Overall Aesthetics and Wearability

When I think Formex, I immediately think about their Essence Thirtynine line of watches. It’s akin to thinking Submariner when you hear Rolex, or Speedmaster when you hear Omega. This model is truly Formex’s flagship model. Weirdly, unlike any other brand I also immediately think about their Logo, which is very modern in comparison to all the legacy watch brands founded much further back in history. The font is stout, sharp, and direct – very similar to Norqain’s vibe which also happens to be a relatively young watch company.

While Formex may be a young company, and the Essence line having only been debuted in 2019 as a 43mm model, this is a brand that has put a lot of effort into perfecting the overall shape and design flares of the watch. They dropped the original size down to 39mm while keeping in consideration the rest of the watches layout, including the thickness of the case, lug sizing, and dial spacing. The bread and butter aesthetics of the watch are fantastic, which not only reflects into a good looking watch during close inspection, but also a very striking daily wear watch.
This is a careful watch brand that made sure to get the basics sorted first, and then has decided to experiment with entry level fine watchmaking design techniques afterwards, and so was born the Blue Agate version of the Essence ThirtyNine. A daring look, and needless to say very unique looking in a sea of lacquered and sunburst dials from their competitors sharing similar price brackets.

Another point of interest regarding the Esssence ThrityNine in general, which also applies to the Blue Agate variant here is its bracelet. Visually, the bracelet suits the watch very well, the links are of excellent manufacture quality – I do feel the tolerances are lacking a touch though. There is some extra play in some areas, mainly near its connection by the lugs which could be perfected further. This is truly not noticeable when on wrist with a good fit, but is apparent to me when off wrist and inspecting the watch.
The Agate Dial

The star of the show for this model is of course the Blue Agate dial. Which is a natural stone mined from volcanic rock. It has a gorgeous gem stone like appearance with drastic shifts in hue depending on variances from the light. It’s actually ever so slightly transparent, and you can see deep into the stone dial during exposure to excessive light from the sun.
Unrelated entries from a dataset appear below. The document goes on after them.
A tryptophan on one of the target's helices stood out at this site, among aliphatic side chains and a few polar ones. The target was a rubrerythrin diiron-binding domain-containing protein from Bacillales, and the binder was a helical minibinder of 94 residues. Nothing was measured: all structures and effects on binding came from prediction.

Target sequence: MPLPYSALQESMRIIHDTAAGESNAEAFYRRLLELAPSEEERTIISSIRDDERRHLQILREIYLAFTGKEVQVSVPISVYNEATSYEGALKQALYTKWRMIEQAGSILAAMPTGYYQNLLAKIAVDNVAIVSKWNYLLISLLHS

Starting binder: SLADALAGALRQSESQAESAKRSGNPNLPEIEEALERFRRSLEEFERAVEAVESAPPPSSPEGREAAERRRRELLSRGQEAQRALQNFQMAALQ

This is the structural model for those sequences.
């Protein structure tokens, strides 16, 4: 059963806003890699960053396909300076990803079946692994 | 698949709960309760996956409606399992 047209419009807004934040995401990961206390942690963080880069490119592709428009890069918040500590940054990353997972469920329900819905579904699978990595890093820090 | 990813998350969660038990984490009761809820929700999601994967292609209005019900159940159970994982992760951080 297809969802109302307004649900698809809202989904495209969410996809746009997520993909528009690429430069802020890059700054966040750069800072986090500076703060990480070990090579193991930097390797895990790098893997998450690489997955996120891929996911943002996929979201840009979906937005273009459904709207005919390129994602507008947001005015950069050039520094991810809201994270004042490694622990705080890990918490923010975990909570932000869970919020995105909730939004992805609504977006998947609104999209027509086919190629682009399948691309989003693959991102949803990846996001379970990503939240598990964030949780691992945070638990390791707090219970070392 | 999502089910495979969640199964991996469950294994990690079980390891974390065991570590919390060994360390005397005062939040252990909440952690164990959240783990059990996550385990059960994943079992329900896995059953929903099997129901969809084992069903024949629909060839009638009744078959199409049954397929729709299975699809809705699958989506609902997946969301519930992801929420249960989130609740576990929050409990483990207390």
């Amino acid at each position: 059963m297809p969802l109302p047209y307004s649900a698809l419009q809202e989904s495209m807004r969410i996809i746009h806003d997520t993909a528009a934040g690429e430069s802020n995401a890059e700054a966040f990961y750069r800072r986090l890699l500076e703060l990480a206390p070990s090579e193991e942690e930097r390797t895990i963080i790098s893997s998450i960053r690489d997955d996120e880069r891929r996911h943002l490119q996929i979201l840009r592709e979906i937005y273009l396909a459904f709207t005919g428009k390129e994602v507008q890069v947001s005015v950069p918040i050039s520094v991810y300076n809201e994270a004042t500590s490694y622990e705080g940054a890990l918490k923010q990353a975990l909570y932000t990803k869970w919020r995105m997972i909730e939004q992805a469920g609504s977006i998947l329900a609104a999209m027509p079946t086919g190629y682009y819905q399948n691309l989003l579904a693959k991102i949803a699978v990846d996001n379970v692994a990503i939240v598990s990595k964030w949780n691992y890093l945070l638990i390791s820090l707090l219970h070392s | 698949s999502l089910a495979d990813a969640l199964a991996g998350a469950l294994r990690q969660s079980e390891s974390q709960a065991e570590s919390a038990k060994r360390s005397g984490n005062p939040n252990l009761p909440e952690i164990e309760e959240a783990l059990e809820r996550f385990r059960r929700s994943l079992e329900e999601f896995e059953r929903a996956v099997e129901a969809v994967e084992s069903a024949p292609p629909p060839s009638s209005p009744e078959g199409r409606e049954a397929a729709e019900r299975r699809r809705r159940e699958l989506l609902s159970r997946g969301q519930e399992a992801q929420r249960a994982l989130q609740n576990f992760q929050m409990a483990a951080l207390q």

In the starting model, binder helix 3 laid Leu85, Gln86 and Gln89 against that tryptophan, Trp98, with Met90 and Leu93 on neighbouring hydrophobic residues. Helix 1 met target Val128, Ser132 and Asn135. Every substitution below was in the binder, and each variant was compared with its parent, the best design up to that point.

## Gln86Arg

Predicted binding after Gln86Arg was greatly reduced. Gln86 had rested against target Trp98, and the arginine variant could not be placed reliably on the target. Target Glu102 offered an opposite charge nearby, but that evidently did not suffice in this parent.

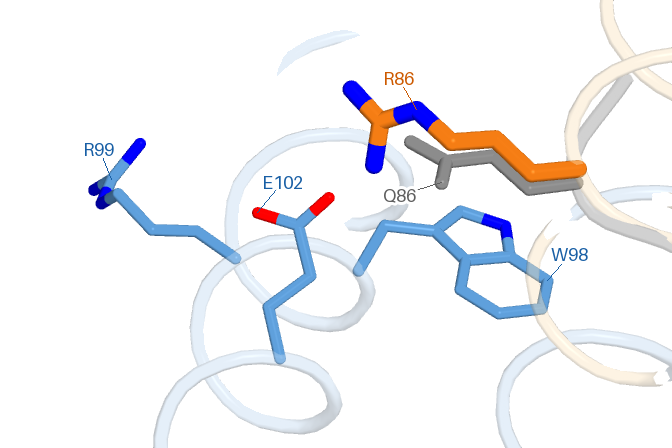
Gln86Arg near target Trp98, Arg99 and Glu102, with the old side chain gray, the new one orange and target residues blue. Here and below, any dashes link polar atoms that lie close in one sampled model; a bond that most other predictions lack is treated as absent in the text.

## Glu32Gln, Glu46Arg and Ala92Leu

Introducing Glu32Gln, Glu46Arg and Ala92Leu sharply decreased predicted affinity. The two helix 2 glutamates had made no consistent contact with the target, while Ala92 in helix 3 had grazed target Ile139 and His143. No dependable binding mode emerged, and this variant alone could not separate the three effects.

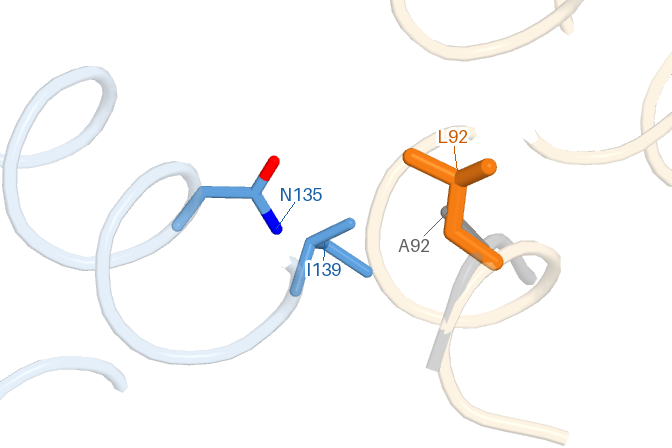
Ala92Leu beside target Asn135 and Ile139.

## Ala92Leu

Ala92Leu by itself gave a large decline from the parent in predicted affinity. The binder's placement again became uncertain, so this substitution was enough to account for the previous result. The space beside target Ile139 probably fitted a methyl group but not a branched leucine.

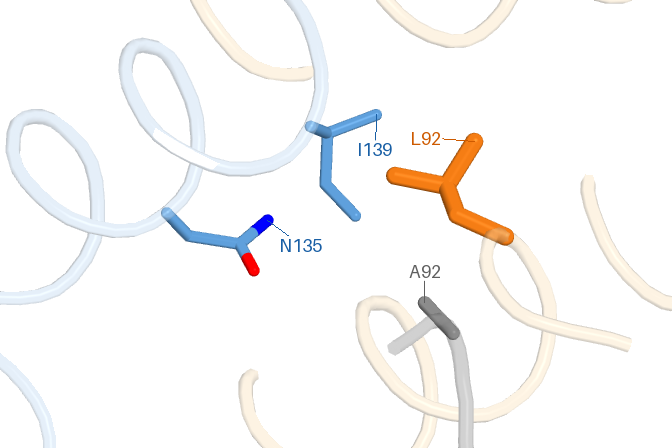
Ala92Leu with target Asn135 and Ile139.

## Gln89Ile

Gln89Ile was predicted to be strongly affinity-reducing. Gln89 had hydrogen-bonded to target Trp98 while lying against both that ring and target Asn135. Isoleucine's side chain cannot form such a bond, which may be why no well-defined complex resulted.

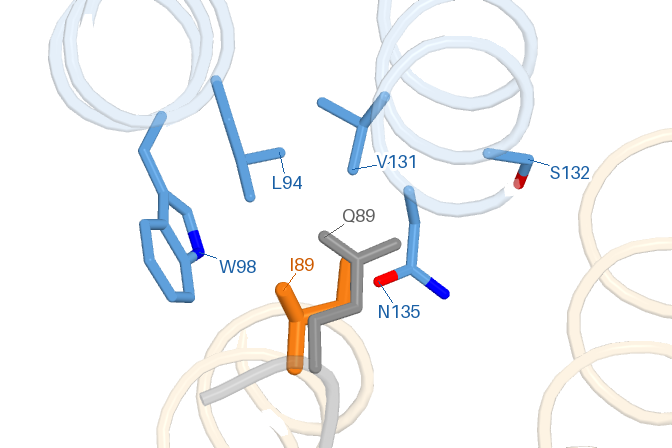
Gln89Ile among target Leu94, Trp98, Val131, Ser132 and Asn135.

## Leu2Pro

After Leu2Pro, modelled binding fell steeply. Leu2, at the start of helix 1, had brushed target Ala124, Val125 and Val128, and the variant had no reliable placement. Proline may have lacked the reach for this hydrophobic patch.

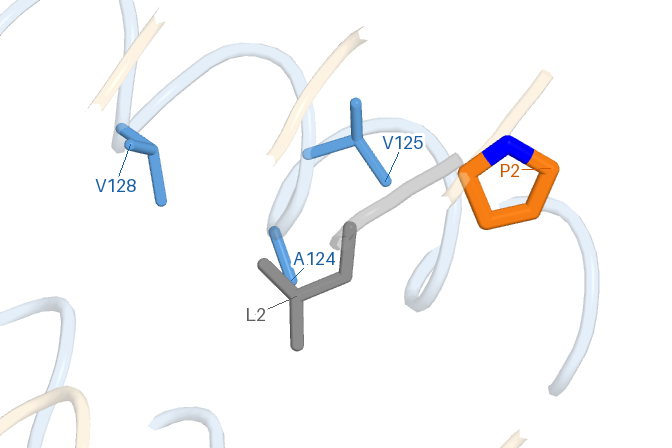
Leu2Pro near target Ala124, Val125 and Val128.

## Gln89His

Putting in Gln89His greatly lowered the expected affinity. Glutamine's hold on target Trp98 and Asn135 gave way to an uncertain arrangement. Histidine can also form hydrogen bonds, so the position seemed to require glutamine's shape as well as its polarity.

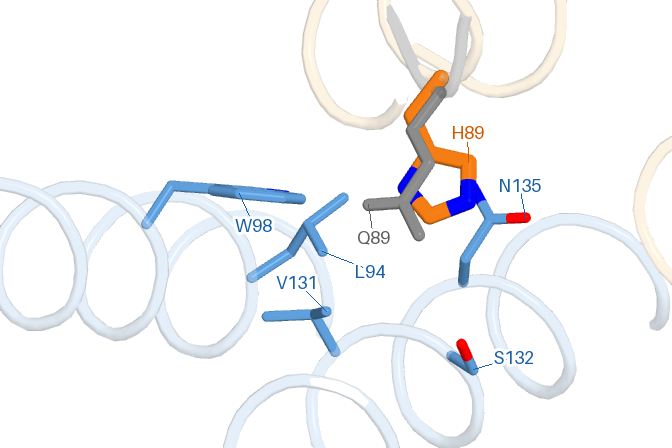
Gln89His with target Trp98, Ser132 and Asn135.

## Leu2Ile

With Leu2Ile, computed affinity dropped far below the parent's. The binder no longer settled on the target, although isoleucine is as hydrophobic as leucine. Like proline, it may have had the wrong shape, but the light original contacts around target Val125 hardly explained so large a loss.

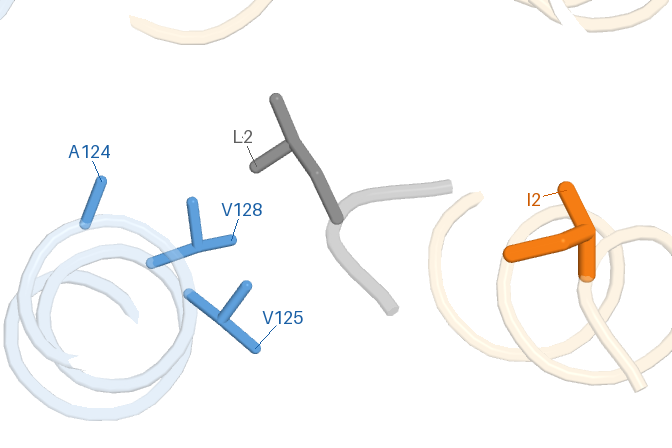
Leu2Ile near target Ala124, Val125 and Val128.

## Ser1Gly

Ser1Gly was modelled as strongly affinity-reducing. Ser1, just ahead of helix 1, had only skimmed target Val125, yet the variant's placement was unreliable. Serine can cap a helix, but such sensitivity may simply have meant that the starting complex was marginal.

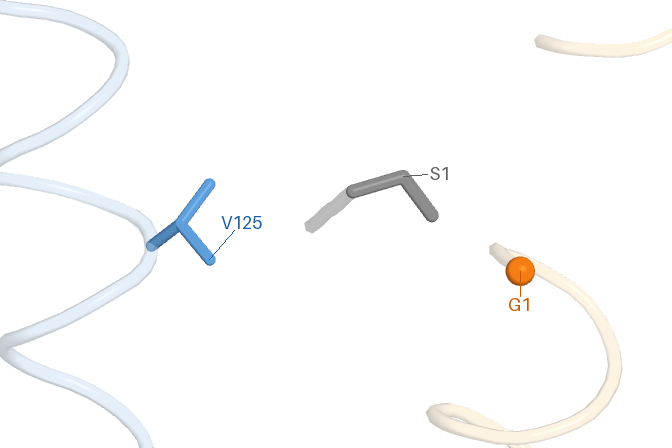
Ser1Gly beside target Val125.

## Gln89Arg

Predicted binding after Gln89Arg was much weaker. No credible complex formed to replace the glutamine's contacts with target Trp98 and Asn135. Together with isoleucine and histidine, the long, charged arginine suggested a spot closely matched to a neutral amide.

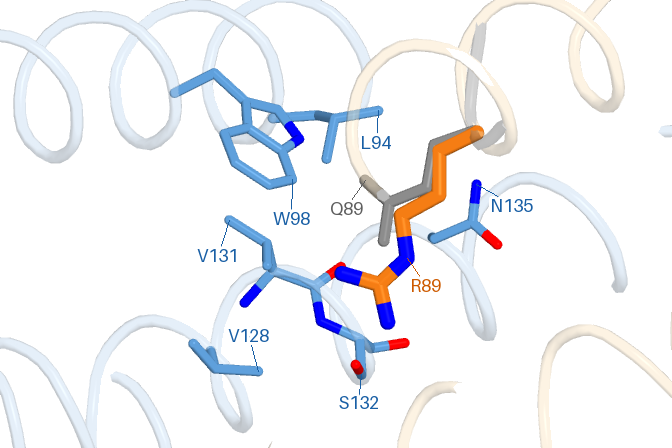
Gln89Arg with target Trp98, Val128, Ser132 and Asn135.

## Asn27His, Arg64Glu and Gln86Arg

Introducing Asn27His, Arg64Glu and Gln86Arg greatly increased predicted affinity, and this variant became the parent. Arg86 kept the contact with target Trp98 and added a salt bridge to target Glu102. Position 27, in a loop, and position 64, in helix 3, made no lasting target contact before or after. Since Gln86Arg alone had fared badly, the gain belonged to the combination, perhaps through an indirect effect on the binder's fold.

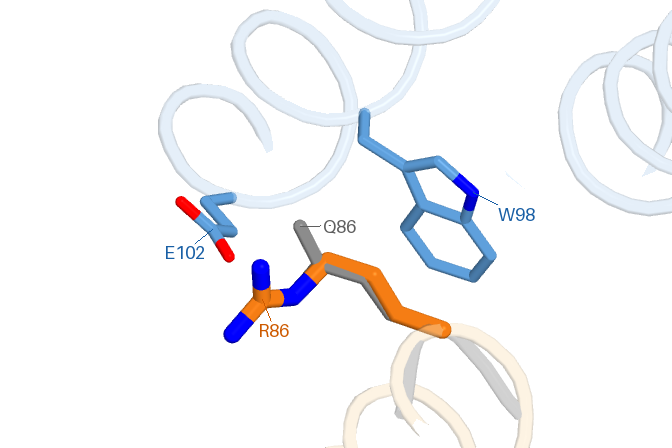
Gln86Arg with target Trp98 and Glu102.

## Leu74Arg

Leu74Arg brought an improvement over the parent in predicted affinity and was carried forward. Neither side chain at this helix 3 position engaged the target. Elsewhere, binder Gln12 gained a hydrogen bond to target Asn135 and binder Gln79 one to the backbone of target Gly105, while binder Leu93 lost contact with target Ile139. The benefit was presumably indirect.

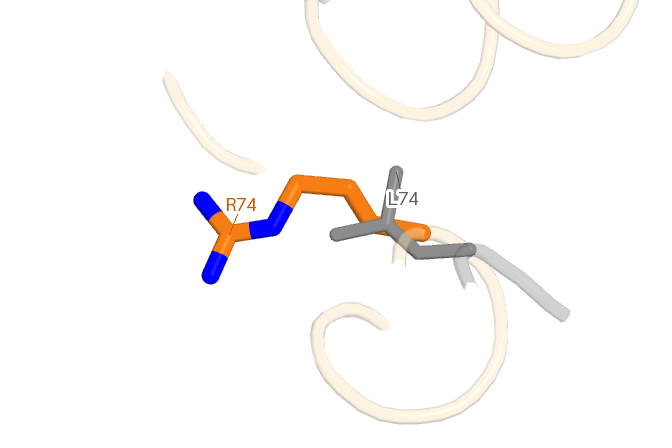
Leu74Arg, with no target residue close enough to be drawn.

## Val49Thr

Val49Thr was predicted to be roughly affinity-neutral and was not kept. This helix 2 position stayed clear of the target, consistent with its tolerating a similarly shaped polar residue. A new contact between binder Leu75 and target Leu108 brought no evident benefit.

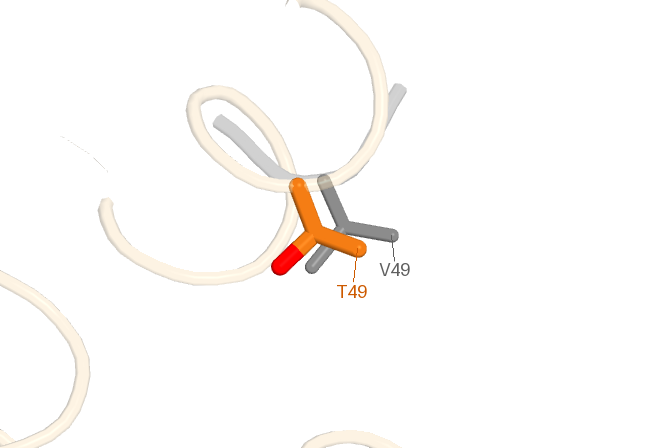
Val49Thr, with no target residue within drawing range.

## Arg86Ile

The natural occurrence of the horizontal banding like appearance gives the stone additional depth and character, exceptionally suited for use as a dial material and I’m sure enthusiast are going to really appreciate this one.
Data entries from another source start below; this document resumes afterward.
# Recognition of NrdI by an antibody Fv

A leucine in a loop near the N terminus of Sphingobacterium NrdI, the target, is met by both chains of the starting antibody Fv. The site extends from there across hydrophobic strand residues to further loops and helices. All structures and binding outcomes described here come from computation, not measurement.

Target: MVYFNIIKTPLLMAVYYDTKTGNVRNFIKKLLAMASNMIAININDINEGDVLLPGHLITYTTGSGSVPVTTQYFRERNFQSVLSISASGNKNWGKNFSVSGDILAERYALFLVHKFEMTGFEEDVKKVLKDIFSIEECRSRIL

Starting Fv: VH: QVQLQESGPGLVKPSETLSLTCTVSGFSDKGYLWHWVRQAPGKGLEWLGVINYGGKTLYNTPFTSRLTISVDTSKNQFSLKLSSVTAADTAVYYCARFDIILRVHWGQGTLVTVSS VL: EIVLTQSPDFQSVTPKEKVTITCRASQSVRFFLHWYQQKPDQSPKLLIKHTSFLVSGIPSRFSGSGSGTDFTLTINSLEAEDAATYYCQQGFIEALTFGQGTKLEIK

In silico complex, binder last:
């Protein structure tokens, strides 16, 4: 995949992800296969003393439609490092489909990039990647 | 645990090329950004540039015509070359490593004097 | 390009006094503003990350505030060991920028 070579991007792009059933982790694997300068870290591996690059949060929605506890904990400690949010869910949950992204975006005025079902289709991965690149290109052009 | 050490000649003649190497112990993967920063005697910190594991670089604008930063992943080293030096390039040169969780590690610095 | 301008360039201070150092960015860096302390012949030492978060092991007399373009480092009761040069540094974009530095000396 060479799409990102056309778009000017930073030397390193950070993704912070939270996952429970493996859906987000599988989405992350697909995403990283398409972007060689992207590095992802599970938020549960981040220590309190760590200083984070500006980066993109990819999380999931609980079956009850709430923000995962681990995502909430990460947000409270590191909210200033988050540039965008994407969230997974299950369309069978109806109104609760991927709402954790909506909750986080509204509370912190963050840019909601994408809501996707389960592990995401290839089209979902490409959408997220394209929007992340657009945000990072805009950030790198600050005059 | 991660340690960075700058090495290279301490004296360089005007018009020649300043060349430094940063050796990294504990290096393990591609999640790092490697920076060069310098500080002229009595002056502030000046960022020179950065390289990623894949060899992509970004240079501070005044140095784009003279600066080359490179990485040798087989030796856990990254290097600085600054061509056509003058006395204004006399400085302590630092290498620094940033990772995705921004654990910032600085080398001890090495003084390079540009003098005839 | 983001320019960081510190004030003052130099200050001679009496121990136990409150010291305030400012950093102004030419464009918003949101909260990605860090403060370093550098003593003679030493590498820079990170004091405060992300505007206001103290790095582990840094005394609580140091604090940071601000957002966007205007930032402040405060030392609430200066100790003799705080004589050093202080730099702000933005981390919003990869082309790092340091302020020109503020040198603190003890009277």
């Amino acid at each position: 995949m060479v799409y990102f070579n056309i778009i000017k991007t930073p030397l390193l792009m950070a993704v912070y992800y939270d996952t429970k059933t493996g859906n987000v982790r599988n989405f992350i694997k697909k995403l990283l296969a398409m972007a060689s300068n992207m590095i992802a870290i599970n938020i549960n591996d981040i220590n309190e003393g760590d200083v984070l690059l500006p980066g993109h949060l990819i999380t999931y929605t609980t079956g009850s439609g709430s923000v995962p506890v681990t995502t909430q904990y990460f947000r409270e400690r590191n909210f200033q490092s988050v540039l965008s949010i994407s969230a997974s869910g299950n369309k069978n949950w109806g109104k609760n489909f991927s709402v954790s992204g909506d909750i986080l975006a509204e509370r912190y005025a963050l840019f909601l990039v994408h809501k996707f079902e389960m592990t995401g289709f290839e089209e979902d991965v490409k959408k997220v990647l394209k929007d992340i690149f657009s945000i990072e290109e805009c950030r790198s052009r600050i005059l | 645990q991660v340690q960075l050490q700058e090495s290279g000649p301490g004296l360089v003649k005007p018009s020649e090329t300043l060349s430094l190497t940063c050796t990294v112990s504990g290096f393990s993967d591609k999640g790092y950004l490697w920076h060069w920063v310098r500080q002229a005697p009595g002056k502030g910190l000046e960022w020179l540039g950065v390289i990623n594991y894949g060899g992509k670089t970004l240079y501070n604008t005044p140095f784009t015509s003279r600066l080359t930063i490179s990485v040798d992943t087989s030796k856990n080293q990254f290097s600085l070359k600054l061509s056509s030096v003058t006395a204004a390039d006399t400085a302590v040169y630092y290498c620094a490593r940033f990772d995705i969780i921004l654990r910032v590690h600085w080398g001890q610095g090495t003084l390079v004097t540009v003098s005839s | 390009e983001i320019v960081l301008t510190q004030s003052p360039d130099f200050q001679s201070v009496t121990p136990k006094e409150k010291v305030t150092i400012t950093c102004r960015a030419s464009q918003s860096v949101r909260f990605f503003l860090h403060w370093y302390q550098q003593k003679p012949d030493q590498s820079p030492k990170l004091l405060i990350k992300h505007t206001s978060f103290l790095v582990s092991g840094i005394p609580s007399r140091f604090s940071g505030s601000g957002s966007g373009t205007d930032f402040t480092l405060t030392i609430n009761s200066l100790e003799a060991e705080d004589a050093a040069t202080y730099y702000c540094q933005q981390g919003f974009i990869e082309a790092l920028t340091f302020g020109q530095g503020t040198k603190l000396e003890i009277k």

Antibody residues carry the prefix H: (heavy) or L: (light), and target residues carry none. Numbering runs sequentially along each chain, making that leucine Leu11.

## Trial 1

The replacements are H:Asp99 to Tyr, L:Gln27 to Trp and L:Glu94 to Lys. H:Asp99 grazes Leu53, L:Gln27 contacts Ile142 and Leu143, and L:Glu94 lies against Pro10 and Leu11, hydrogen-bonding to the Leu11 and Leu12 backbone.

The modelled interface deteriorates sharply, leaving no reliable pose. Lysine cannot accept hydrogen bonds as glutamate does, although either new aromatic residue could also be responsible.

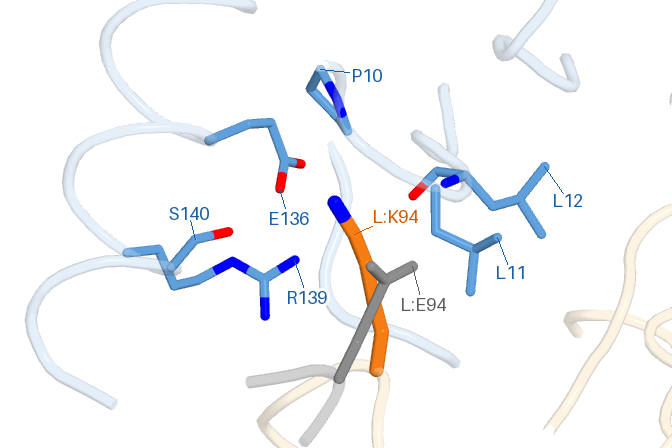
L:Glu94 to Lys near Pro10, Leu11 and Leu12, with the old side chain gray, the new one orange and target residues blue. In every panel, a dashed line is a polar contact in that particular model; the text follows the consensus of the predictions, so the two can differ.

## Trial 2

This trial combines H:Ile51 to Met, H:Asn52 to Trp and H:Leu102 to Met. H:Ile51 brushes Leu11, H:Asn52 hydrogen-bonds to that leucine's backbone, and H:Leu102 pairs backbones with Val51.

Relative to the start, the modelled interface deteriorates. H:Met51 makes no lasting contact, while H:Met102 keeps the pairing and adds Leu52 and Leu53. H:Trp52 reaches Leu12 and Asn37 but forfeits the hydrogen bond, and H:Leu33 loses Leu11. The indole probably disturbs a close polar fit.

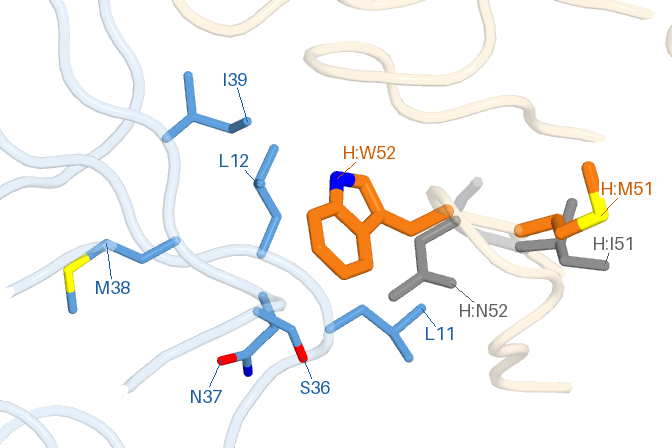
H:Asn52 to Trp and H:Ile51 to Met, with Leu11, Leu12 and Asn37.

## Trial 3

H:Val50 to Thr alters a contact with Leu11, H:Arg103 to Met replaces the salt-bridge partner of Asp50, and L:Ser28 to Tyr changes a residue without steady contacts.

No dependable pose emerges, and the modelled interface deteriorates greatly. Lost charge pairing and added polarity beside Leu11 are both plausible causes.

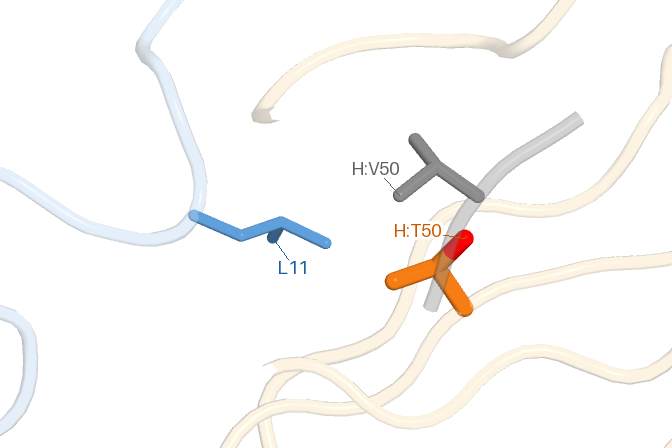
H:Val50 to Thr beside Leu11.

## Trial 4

The rest of the dial is your traditional Essence ThirtyNine, with applied baton indices at hourly intervals. The baton markers are filled in with a very slender strip of lume, which does take some time to absorb light in natural settings and activate the green lume but is still functional and useful. The date window is very neatly implemented at 6 o’clock, and for someone who is not a fan of most date window layouts, this one here looks classy with its elongated window opening and polished silver border.
Sellita Movement

The Blue Agate is powered by the Sellita SW200-1, a well documented and trusted Swiss movement, with this particular one being lightly decorated by Formex with a custom rotor. Obviously, many of us watch collectors perk up when we hear about in-house movements, and sadly this is not the case here. We must keep in mind the price point that the brand is working with, so instead of making comproomises elswhere on the watch using a Sellita or ETA movement can make total sense. Often enough if a pre-built movement like this fits the watch well there’s zero practical incentive to invest in the creation of an in-house movement.
The Sellita SW200-1 is still a mechanical wonder, and it also happens to be viewable through the exhibition window on the back of the Blue Agate. It’s only 4.6mm which explains the rather thin case on the watch, and it beats at a regular 28,800 bph. The benefit to a movement like this beyond its smooth function is its serviceability, with costs often cheaper, and access to parts often easier to source.